### SUPPLIED INFORMATION

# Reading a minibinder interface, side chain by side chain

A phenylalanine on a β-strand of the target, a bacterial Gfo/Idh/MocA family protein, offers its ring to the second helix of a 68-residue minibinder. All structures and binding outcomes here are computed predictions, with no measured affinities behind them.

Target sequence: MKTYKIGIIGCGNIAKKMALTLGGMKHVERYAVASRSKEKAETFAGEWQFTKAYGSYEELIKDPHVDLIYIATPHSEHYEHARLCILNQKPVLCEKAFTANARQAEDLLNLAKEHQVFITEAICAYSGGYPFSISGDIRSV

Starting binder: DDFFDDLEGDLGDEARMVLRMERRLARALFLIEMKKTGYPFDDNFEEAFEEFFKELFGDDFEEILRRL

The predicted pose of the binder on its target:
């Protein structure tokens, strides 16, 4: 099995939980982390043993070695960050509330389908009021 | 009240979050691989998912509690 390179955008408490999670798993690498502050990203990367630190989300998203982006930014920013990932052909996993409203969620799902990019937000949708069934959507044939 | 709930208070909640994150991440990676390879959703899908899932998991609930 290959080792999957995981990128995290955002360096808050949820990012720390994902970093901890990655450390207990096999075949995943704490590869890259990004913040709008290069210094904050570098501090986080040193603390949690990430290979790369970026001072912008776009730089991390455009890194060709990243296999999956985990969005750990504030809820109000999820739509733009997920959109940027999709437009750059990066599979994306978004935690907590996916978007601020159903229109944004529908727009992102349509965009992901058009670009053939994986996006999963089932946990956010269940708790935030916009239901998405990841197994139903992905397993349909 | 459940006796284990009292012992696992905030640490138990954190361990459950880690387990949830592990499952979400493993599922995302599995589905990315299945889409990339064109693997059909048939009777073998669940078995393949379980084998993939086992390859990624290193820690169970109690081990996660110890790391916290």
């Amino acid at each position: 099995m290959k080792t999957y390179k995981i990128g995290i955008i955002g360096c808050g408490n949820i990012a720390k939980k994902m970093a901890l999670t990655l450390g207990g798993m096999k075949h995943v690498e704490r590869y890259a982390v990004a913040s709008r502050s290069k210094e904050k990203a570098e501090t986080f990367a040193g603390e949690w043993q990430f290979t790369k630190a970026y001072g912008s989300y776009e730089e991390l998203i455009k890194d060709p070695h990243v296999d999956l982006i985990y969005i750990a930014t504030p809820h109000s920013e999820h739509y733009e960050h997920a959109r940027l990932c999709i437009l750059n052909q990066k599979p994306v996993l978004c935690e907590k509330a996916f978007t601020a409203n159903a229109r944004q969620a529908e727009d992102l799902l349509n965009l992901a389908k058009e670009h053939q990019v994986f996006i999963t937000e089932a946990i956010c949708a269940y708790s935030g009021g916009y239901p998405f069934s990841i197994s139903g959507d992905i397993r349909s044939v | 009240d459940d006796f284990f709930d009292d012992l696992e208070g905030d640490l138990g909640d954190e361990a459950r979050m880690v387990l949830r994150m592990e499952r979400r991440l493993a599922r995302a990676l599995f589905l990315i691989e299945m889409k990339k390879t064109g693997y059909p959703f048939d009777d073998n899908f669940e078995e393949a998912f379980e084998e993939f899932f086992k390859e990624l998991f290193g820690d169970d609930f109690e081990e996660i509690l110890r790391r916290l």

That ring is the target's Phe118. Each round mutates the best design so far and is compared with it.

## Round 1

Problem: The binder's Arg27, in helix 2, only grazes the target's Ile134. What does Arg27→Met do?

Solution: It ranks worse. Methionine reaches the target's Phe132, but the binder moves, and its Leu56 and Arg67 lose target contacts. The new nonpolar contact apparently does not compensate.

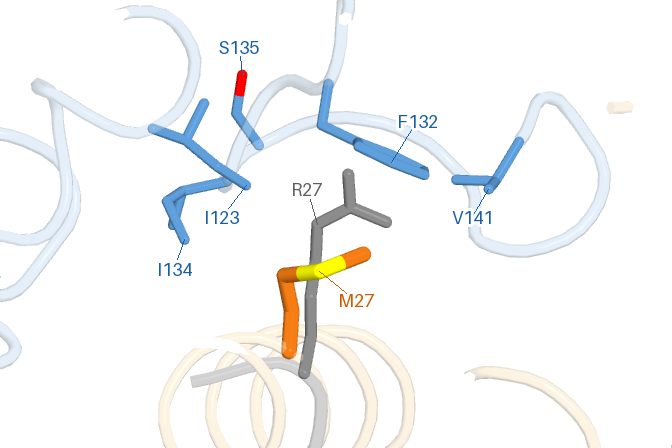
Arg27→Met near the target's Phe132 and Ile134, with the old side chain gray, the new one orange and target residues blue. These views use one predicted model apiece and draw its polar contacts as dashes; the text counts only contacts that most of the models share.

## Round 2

######

◆ **TO DO**
Which lines in the data above hold the string "does"? Show each one.

◆ **SOLUTION TO THE EXERCISE**
Problem: The binder's Arg27, in helix 2, only grazes the target's Ile134. What does Arg27→Met do?
Solution: It ranks worse. Methionine reaches the target's Phe132, but the binder moves, and its Leu56 and Arg67 lose target contacts. The new nonpolar contact apparently does not compensate.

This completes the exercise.